Mehrnbach is a municipality in Upper Austria. It is situated in the district of Ried im Innkreis in the Innviertel.

==Geography==
Mehrnbach is situated 443 m above sea level in the Innviertel. Its dimensions are 6.2 km from the North to the South and 6.5 km from the West to the East. The complete area accounts for 22.2 km². 14.9% of the land is afforested, whilst 73.9% is used agriculturally. Parts of the municipality are Abstätten, Aich, Asenham, Atzing, Aubach, Aubachberg, Baching, Bubesting, Dopplhub, Fritzging, Gigling, Käfermühl, Langdorf, Mehrnbach, Probenzing, Renetsham, Riegerting, Sieber, Stötten, Steinbach, Thaling, and Zimetsberg.

==Coat of arms==
The official description of the coat of arms (translation): Split; to the right in black a golden church tower, which comes out of the shield bottom, with two square basements, one octagonal upper floor with abutments, and an octagonal pitched roof, crowned with bowl and cross, the floors separated by cornices, in the lowest floor two rectangular apertures, in the upper floor one lancet arched window; to the left in silver a blue wavy pile.
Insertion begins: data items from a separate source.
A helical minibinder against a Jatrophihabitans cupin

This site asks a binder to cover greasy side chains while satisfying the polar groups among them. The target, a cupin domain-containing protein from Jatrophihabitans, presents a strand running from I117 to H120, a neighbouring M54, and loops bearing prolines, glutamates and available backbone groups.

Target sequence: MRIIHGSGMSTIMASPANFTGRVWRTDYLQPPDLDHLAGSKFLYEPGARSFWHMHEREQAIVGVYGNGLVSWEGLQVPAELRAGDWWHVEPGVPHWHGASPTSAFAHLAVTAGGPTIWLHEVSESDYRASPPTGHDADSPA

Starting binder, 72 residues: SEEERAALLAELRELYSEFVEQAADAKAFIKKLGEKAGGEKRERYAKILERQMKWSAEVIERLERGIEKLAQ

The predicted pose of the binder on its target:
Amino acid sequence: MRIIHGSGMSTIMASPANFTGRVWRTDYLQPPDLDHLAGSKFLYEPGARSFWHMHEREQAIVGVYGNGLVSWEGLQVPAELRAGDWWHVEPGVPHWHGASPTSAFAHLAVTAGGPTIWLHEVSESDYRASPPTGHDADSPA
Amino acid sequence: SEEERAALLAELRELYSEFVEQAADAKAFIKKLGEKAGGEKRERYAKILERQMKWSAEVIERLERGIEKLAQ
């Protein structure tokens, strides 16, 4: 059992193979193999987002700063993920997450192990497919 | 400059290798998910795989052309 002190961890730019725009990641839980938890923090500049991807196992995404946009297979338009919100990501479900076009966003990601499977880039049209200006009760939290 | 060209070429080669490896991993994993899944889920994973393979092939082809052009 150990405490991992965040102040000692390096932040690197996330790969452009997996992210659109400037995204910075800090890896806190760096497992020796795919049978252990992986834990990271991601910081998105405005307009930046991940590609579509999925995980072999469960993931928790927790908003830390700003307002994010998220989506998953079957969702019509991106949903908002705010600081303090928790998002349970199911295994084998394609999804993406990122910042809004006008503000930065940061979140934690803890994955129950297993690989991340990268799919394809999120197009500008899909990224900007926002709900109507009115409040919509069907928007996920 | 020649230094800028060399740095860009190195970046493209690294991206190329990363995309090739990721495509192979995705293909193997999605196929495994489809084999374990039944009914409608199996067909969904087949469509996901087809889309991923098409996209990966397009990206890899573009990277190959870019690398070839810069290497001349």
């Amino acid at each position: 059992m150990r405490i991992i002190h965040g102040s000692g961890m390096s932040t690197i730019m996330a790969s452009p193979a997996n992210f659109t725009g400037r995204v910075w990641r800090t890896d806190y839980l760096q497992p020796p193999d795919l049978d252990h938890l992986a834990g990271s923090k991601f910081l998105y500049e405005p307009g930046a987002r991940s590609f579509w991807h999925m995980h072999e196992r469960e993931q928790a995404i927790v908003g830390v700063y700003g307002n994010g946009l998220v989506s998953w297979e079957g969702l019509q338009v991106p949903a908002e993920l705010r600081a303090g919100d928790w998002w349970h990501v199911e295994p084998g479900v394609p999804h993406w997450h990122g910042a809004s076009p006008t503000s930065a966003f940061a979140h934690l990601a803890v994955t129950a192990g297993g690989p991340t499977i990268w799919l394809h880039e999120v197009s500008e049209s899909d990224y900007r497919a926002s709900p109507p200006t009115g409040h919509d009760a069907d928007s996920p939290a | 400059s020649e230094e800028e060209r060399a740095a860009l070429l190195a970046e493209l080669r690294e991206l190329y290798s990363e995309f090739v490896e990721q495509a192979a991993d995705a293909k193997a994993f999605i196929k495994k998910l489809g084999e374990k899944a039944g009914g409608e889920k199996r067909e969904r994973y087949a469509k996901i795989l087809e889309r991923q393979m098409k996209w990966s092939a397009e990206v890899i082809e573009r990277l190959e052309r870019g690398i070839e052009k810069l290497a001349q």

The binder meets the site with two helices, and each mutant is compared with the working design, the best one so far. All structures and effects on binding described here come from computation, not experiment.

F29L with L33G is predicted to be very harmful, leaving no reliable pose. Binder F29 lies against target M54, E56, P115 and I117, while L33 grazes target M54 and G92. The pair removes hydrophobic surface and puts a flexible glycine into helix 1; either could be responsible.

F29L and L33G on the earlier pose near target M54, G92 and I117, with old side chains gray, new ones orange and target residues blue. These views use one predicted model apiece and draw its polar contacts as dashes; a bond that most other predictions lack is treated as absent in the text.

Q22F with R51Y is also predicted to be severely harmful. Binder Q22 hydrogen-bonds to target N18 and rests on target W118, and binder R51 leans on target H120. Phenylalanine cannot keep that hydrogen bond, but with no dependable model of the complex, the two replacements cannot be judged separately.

The municipal colours are white and blue.

==History==
From the foundation of the Bavarian dukedom the city belonged to Bavaria until 1780. Together with the Innviertel (formerly known as "Innbaiern") it was ceded to Austria after the Treaty of Teschen. During the French Revolutionary Wars it became Bavarian again, in 1814 it became part of Upper Austria to whom it has belonged up to the present day. After the Anschluß to the German Reich on March 13, 1938 the city was part of the "Gau Oberdonau". After 1945 the restitution of Upper Austria took place.